The lightly fixed frozen sections are immunologically more reactive than the embedded material previously used and probably give a more accurate representation of what is really present. However, since the tissue is fixed before freezing, inactivation of peptides by processing cannot be ruled out.
So far placental lactogen, the SBU-3 antigen and the molecule(s) which stain with periodic acid-Schiff (light microscope: Lee et al. 1985; Watkins & Reddy, 1980) or phosphotungstic acid (electron microscope; Wooding, 1980) have been shown to be potentially present in all ruminant BNC granules. A recent abstract (Byatt et al. 1985) reports the isolation of bovine granules that produce 15 polypeptide bands on SDS gels, one of which was bovine placental lactogen. This protein diversity emphasizes the potential versatility of BNC which have also been implicated in progesterone production (Reimers et al. 1985; Hamon et al. 1985) and the production of prostaglandins involved in parturition (Gross & Williams, 1986).
The functions of the various BNC protein products are emerging slowly. Placental lactogens are said to act as foetal growth hormones and to alter the mother’s metabolism to benefit the foetus (Thordarson et al. 1987; Freemark et al. 1987). The sudden switching on of production of the SBU-3 antigen at 28 dpc reported here closely correlates with the initiation of cotyledonary villus formation. We have previously suggested (Lee et al. 19866) that this antigen may be closely involved in villus development and this result strongly supports that hypothesis.
The complete lack of SBU-3 reactivity before 29 dpc was unexpected in that Lee et al. (1985) reported ‘occasional’ SBU-3 positive BNC at 21 dpc using light microscope immunoperoxidase techniques. They also observed that such tissue ‘showed early signs of invasion of the caruncle’. Anatomical studies of implantation have detected no evidence for such invasion before 24 dpc (see references, Wooding, 1984). The ages of the Lee et al. embryos were estimated from crown rump measurements, which are rather inaccurate at such early stages. It seems likely that their ‘22 dpc’ material was in fact later than 24 dpc from the evidence of the invasion of the caruncle they noted. Allowing for the plus or minus 1 day accuracy of our own date matings this reduces the apparent discrepancy (25 dpc (estimate) Lee et al. versus 28 dpc, this paper) to the level of individual variation for villus initiation.

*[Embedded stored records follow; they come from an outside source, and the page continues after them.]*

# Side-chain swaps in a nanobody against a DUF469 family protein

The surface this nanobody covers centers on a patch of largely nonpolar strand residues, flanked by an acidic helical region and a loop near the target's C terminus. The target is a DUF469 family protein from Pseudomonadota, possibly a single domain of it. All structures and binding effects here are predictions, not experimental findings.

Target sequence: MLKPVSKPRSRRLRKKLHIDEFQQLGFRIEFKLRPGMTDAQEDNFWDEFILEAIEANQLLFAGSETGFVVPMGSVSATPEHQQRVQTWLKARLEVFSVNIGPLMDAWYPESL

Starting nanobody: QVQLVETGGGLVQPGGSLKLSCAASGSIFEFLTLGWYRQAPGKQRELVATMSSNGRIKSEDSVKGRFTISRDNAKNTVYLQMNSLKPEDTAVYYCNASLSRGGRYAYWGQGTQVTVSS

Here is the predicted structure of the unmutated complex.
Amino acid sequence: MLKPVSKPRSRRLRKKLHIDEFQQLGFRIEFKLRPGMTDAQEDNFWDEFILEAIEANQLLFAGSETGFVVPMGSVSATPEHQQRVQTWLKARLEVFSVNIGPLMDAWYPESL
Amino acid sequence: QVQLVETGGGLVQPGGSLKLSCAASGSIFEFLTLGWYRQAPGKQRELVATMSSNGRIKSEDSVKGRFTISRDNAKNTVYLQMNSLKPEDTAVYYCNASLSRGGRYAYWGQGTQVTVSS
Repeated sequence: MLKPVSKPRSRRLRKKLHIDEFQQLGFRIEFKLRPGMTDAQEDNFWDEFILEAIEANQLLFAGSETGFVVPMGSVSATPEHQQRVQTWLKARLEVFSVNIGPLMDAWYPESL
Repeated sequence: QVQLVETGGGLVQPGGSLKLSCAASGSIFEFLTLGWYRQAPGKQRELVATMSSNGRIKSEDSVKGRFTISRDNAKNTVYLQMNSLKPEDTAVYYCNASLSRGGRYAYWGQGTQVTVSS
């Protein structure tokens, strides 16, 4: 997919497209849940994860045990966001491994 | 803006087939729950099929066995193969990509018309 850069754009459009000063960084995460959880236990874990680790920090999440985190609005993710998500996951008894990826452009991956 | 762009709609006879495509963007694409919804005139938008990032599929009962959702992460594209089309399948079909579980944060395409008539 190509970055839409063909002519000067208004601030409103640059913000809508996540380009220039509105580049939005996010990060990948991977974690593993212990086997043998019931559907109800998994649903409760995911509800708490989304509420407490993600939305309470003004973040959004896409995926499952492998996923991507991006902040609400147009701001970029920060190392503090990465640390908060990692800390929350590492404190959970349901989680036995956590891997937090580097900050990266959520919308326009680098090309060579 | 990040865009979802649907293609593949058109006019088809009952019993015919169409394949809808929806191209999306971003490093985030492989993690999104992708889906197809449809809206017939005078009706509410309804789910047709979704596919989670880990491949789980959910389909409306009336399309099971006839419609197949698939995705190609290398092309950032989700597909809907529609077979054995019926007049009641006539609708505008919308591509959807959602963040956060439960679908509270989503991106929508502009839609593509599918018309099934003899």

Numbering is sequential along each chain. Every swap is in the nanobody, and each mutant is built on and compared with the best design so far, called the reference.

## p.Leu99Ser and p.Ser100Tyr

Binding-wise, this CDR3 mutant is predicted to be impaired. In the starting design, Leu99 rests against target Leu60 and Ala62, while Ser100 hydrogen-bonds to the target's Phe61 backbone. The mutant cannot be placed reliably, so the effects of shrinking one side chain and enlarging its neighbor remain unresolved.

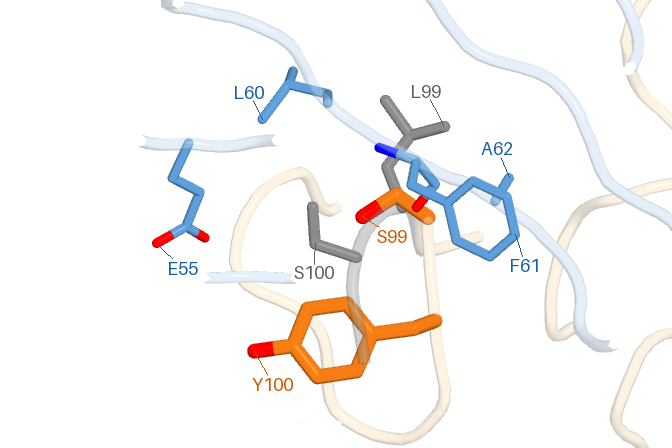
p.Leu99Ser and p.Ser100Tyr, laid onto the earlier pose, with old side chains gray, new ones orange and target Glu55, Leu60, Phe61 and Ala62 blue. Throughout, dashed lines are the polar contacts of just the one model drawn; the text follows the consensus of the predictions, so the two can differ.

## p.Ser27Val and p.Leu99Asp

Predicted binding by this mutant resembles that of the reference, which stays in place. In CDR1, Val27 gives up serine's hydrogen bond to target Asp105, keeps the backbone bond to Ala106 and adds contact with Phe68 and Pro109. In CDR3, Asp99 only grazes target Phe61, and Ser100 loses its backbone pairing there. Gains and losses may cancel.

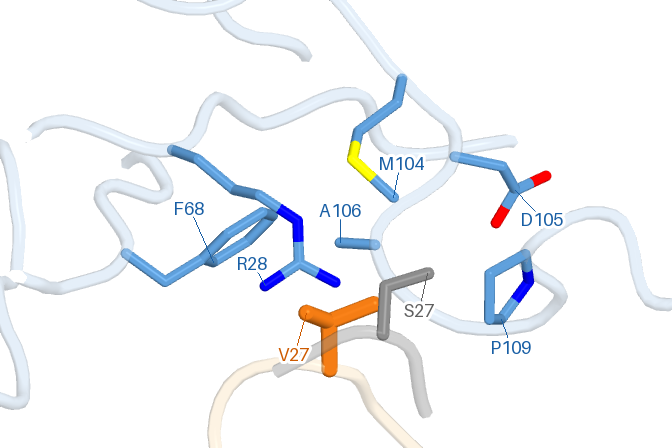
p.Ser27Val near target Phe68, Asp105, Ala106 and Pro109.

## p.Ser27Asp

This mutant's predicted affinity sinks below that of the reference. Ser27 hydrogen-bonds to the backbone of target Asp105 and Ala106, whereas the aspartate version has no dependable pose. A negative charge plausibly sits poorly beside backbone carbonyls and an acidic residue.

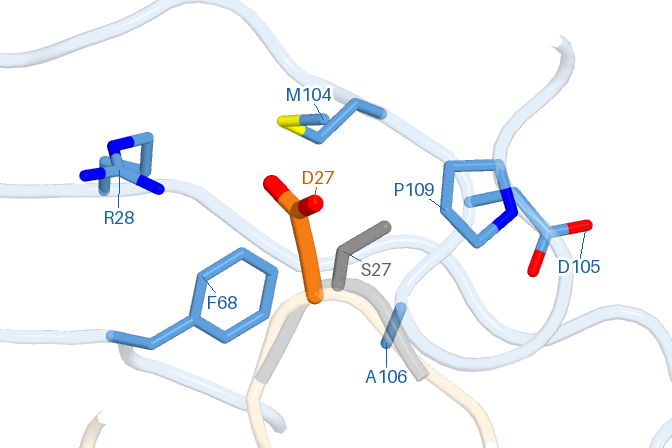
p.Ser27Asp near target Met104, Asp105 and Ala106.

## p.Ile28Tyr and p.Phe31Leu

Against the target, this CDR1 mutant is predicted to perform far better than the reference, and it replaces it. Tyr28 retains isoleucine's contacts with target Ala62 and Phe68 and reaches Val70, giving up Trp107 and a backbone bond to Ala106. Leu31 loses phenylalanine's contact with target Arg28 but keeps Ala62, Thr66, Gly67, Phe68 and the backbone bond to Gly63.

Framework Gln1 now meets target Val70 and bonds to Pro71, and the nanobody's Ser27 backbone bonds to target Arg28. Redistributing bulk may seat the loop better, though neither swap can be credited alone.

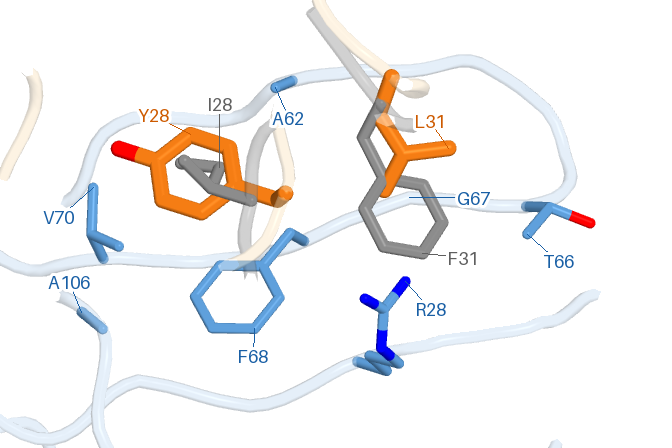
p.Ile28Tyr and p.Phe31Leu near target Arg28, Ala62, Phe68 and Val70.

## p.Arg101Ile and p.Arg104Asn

All the recent studies provide further evidence for a central role of BNC in the structure and function of the ruminant placenta. Genetic or hormonal manipulation of this BNC population offers the prospect of elucidating the exact structural and possible immunological functions of these cells and of reducing the considerable loss of early embryos at least in part due to placental insufficiency (Heap et al. 1986).